§ **Problem statement**: For the data that follows, print the line with "## Design 1: Positions 52 and 55", the line with "Problem: Is Arg46→Phe", and all lines between them, exactly as they stand. Omit pictures and add nothing.

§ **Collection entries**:

--- START ---

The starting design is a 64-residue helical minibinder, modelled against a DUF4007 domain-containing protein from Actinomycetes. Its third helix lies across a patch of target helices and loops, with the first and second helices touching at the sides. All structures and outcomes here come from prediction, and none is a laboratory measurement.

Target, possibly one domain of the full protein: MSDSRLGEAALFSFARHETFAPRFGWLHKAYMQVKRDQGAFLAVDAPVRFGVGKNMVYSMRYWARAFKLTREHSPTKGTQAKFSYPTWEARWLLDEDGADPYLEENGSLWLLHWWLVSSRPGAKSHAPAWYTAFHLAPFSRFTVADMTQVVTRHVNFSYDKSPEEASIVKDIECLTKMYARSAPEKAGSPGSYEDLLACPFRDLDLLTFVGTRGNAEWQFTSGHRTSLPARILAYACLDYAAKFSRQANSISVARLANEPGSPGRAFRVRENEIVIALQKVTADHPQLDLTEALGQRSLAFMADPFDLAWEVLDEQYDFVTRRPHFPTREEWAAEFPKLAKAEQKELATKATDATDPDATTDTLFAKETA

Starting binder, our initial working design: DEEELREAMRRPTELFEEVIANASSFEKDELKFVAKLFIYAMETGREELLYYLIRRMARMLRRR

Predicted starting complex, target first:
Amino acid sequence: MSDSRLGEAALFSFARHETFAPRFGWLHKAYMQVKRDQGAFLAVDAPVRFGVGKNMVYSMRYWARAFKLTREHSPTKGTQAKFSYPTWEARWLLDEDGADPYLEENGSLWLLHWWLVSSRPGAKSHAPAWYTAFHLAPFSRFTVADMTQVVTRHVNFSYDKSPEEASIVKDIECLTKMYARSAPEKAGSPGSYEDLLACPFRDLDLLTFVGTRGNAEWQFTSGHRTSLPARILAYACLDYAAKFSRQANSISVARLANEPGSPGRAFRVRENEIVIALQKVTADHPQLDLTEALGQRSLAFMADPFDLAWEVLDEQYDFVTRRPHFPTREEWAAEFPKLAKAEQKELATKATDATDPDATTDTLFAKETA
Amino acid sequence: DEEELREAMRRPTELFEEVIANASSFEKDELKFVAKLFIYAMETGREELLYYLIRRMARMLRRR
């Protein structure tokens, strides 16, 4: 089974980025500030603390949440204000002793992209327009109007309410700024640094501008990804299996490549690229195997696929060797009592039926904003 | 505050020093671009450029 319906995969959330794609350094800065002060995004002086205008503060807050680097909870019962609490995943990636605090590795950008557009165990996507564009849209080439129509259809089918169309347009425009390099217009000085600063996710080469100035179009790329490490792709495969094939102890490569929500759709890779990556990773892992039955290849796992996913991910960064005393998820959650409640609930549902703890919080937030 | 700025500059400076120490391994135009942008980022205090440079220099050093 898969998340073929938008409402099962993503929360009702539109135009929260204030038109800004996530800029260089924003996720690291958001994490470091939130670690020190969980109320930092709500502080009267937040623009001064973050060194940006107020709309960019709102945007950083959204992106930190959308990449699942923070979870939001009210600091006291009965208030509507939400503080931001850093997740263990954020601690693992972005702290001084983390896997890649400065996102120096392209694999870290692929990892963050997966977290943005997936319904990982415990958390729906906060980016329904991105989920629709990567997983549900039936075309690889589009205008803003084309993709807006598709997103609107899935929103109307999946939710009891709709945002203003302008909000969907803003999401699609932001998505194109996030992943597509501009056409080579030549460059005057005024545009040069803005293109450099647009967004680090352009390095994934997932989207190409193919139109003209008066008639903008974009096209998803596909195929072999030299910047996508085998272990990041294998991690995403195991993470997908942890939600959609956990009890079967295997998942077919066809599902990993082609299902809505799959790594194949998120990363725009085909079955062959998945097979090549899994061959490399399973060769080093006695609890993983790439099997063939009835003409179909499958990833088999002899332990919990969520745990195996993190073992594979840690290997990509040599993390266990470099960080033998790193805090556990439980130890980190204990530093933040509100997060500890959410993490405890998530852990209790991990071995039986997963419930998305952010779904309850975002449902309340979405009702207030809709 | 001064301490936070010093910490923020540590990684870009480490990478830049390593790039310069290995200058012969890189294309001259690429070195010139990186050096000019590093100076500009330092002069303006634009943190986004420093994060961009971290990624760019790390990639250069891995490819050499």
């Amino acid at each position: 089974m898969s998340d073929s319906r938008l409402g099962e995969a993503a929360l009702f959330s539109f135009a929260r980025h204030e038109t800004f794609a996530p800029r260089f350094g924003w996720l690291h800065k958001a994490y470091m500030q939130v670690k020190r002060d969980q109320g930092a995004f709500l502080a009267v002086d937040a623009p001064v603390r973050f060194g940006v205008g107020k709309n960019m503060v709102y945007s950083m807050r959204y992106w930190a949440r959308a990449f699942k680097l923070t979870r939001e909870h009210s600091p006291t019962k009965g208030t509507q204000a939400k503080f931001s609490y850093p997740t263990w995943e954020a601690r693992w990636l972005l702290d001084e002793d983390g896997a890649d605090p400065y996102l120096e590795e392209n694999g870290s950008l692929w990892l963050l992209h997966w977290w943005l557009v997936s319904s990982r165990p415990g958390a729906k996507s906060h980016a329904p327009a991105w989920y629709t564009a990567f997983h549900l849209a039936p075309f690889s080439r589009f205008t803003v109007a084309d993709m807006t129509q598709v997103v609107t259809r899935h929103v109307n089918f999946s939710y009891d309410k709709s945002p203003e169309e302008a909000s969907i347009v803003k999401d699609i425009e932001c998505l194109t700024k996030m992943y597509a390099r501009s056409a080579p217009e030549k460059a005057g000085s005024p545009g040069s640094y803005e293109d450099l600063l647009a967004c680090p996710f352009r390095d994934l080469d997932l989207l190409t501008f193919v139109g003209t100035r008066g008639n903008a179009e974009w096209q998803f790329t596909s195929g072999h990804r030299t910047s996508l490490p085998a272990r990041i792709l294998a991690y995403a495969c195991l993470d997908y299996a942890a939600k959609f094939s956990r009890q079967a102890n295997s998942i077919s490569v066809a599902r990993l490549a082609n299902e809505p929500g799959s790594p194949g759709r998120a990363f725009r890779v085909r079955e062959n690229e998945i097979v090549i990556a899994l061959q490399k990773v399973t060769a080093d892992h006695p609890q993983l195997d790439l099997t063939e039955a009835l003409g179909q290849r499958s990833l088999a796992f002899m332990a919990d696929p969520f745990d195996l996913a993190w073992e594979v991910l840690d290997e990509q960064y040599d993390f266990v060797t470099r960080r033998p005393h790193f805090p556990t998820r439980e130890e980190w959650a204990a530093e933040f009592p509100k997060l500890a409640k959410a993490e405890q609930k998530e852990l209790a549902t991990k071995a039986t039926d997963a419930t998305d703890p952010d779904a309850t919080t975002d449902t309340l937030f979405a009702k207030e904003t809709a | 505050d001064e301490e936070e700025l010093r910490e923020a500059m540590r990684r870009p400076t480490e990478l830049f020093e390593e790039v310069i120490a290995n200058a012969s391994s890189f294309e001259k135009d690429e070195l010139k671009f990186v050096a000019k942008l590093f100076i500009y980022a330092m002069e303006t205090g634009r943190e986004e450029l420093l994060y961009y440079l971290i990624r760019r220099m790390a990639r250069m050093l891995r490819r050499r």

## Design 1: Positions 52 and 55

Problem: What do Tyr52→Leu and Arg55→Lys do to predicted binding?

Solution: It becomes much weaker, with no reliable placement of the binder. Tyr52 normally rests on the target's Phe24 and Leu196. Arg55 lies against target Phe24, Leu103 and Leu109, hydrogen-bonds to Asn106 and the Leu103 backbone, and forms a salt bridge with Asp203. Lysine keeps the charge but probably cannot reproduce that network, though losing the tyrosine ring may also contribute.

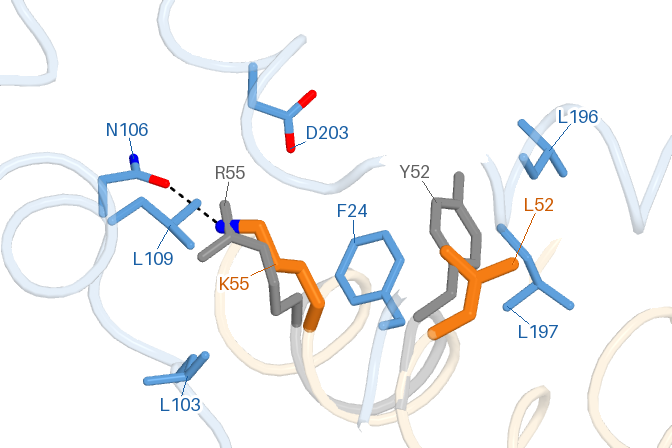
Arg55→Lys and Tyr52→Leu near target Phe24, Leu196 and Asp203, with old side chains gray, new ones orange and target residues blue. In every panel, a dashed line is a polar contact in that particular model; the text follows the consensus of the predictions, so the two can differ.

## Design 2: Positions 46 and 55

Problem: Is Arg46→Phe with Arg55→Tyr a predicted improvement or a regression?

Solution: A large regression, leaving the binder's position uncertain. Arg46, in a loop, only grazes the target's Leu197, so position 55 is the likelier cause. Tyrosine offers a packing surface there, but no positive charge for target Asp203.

--- END ---

§ **Solution to this task**:
## Design 1: Positions 52 and 55

Problem: What do Tyr52→Leu and Arg55→Lys do to predicted binding?

Solution: It becomes much weaker, with no reliable placement of the binder. Tyr52 normally rests on the target's Phe24 and Leu196. Arg55 lies against target Phe24, Leu103 and Leu109, hydrogen-bonds to Asn106 and the Leu103 backbone, and forms a salt bridge with Asp203. Lysine keeps the charge but probably cannot reproduce that network, though losing the tyrosine ring may also contribute.

Arg55→Lys and Tyr52→Leu near target Phe24, Leu196 and Asp203, with old side chains gray, new ones orange and target residues blue. In every panel, a dashed line is a polar contact in that particular model; the text follows the consensus of the predictions, so the two can differ.

## Design 2: Positions 46 and 55

Problem: Is Arg46→Phe with Arg55→Tyr a predicted improvement or a regression?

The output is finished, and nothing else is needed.